Mi estallido dejó aturdidos a Lívido y Pálido, pues casi nunca expreso mis opiniones sobre los asuntos serios. Me limito a vivir mi destino, que consiste en ser, hasta el día que me toque expirar, y sin dejar de reír ni por un momento, sierva del hombre.
Y continué. Tengo entendido que ya no tienen ni siquiera aspecto de judíos. Se han convertido en un montón de sucios campesinos que no tienen ni tiempo para leer.
Son nuestro pueblo, me acusó Pálido, dilatando las aletas de la nariz y apretando las mandíbulas. Y están siendo víctimas de durísimos ataques. No es momento para criticarlos.

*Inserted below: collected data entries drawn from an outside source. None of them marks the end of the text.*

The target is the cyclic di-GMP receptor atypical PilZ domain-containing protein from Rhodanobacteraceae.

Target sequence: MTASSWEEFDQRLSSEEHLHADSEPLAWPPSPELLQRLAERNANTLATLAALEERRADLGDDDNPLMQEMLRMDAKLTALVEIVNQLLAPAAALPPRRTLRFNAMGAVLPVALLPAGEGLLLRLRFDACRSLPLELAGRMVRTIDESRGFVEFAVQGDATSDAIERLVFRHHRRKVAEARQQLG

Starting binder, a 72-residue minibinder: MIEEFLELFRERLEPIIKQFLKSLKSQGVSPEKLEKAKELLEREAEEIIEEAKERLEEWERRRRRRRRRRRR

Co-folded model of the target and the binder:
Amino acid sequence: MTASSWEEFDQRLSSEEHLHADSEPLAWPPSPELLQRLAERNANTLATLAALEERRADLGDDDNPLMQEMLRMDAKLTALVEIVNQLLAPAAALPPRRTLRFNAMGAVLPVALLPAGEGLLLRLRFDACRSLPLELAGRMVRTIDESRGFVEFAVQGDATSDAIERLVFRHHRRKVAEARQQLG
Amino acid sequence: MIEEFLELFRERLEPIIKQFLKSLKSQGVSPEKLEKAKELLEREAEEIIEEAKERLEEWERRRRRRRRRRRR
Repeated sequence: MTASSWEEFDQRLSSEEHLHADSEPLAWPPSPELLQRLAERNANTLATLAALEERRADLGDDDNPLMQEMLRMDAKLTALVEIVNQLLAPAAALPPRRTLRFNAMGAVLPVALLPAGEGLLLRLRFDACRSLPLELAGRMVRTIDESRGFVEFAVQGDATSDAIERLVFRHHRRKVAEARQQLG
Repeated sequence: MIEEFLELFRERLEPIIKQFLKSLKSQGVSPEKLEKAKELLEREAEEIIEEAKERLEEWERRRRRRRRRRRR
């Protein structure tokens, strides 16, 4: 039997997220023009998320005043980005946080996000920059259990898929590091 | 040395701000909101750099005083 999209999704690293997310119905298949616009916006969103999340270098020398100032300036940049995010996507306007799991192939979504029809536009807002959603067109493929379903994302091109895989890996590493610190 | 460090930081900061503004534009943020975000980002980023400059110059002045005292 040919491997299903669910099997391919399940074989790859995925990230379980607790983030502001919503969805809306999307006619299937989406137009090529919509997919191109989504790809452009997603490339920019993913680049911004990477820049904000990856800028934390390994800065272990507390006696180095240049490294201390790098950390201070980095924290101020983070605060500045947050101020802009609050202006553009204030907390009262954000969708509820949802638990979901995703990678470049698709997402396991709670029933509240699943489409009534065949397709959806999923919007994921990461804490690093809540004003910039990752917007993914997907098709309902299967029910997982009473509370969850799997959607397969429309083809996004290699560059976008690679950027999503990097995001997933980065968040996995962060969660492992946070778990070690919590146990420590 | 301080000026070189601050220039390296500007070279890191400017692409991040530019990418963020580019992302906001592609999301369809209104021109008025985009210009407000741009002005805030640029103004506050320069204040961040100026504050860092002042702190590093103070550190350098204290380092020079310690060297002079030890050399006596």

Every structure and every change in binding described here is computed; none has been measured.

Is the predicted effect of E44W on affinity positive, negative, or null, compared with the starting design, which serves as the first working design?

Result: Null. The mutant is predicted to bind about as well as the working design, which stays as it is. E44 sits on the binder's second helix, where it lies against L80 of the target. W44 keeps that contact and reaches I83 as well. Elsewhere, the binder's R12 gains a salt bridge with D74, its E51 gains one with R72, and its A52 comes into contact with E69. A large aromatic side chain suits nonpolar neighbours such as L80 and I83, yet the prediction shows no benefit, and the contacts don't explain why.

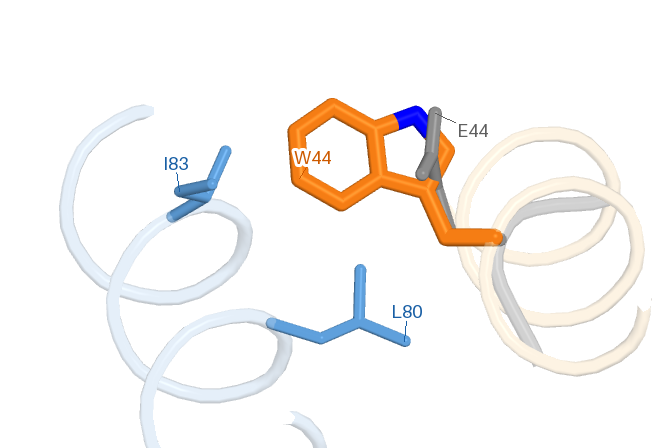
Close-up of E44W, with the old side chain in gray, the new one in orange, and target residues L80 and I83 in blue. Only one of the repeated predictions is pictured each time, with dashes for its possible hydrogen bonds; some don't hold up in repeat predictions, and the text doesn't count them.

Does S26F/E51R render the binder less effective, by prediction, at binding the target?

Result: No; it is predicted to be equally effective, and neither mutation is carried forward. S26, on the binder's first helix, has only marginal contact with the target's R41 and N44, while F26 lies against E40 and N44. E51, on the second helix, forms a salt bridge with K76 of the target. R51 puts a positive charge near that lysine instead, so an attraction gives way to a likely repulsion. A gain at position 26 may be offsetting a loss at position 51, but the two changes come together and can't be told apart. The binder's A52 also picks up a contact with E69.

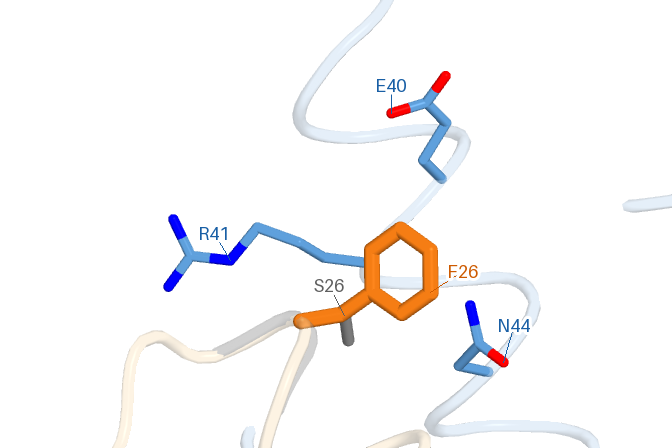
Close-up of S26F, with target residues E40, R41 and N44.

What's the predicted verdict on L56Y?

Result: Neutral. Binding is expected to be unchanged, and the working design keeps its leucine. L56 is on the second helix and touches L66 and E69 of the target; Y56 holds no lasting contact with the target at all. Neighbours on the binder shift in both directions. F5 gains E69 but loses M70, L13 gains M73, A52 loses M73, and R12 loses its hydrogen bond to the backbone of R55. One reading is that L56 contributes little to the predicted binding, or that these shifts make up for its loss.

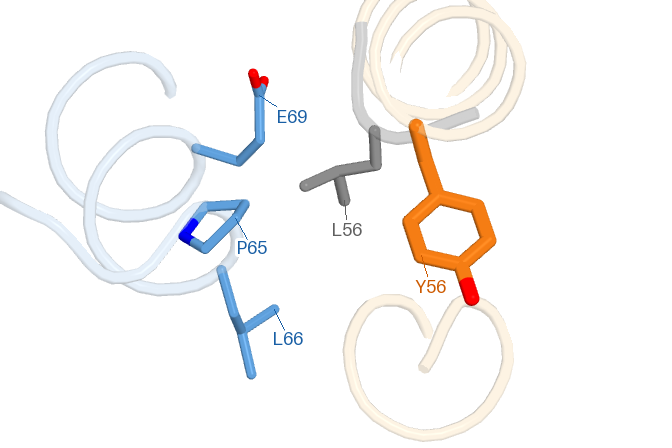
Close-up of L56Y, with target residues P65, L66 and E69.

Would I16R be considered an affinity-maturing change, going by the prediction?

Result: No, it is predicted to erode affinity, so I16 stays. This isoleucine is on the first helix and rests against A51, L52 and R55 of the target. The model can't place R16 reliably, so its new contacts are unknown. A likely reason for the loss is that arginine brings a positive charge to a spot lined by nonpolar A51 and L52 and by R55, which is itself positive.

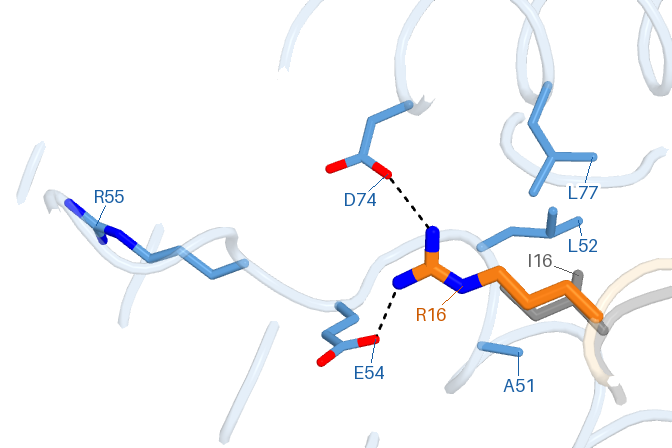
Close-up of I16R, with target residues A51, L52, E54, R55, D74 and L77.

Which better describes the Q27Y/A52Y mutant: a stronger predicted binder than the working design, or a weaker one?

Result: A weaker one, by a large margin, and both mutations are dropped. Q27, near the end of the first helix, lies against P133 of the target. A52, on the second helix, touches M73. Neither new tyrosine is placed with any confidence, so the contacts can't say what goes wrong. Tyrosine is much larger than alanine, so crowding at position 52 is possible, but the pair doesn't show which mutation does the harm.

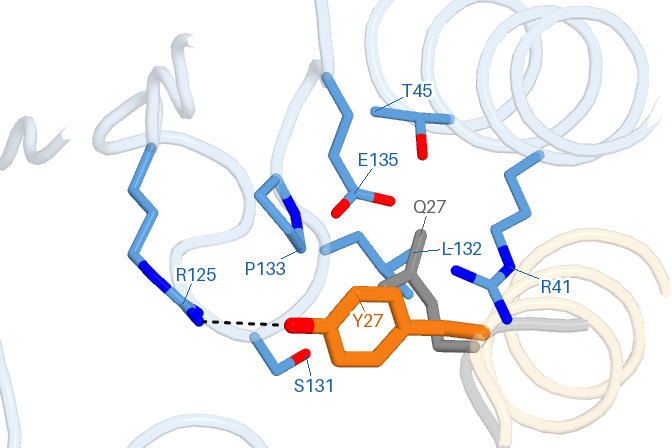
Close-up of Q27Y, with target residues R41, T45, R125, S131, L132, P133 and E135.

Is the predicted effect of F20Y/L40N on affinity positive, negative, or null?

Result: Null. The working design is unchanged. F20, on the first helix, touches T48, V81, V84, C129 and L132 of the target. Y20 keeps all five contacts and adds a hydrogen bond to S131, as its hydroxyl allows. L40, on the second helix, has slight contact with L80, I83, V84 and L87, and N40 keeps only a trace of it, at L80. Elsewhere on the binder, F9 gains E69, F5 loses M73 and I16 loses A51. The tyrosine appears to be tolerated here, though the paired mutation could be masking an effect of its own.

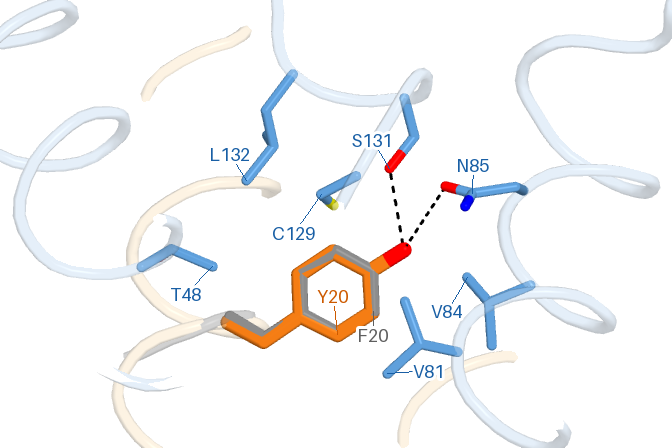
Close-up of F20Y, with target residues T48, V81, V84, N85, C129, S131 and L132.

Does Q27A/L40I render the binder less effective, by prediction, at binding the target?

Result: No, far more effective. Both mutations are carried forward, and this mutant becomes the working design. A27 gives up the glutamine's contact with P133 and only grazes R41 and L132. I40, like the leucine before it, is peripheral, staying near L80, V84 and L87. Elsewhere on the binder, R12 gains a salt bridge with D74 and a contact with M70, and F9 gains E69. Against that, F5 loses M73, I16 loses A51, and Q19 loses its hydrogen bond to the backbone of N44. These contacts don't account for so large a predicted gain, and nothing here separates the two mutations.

Yo había vuelto a mi bordado. Solté un suspiro. Ahora mi aguja estaba clavada en unas nubes de color gris perla, nubes de última hora de la tarde. Lo único que trato de decir es que los judíos no deben preocuparse por la geografía, sino por la historia. No deberían ocupar un espacio, sino perpetuarse en el tiempo.
Me miraron con expresiones tan llenas de dolor, que decidí no olvidar los demás aspectos de la cuestión. Probablemente, dije, Cristo tuvo todos esos problemas porque sabía que conquistaría el mundo entero, pero se había olvidado de Jerusalén.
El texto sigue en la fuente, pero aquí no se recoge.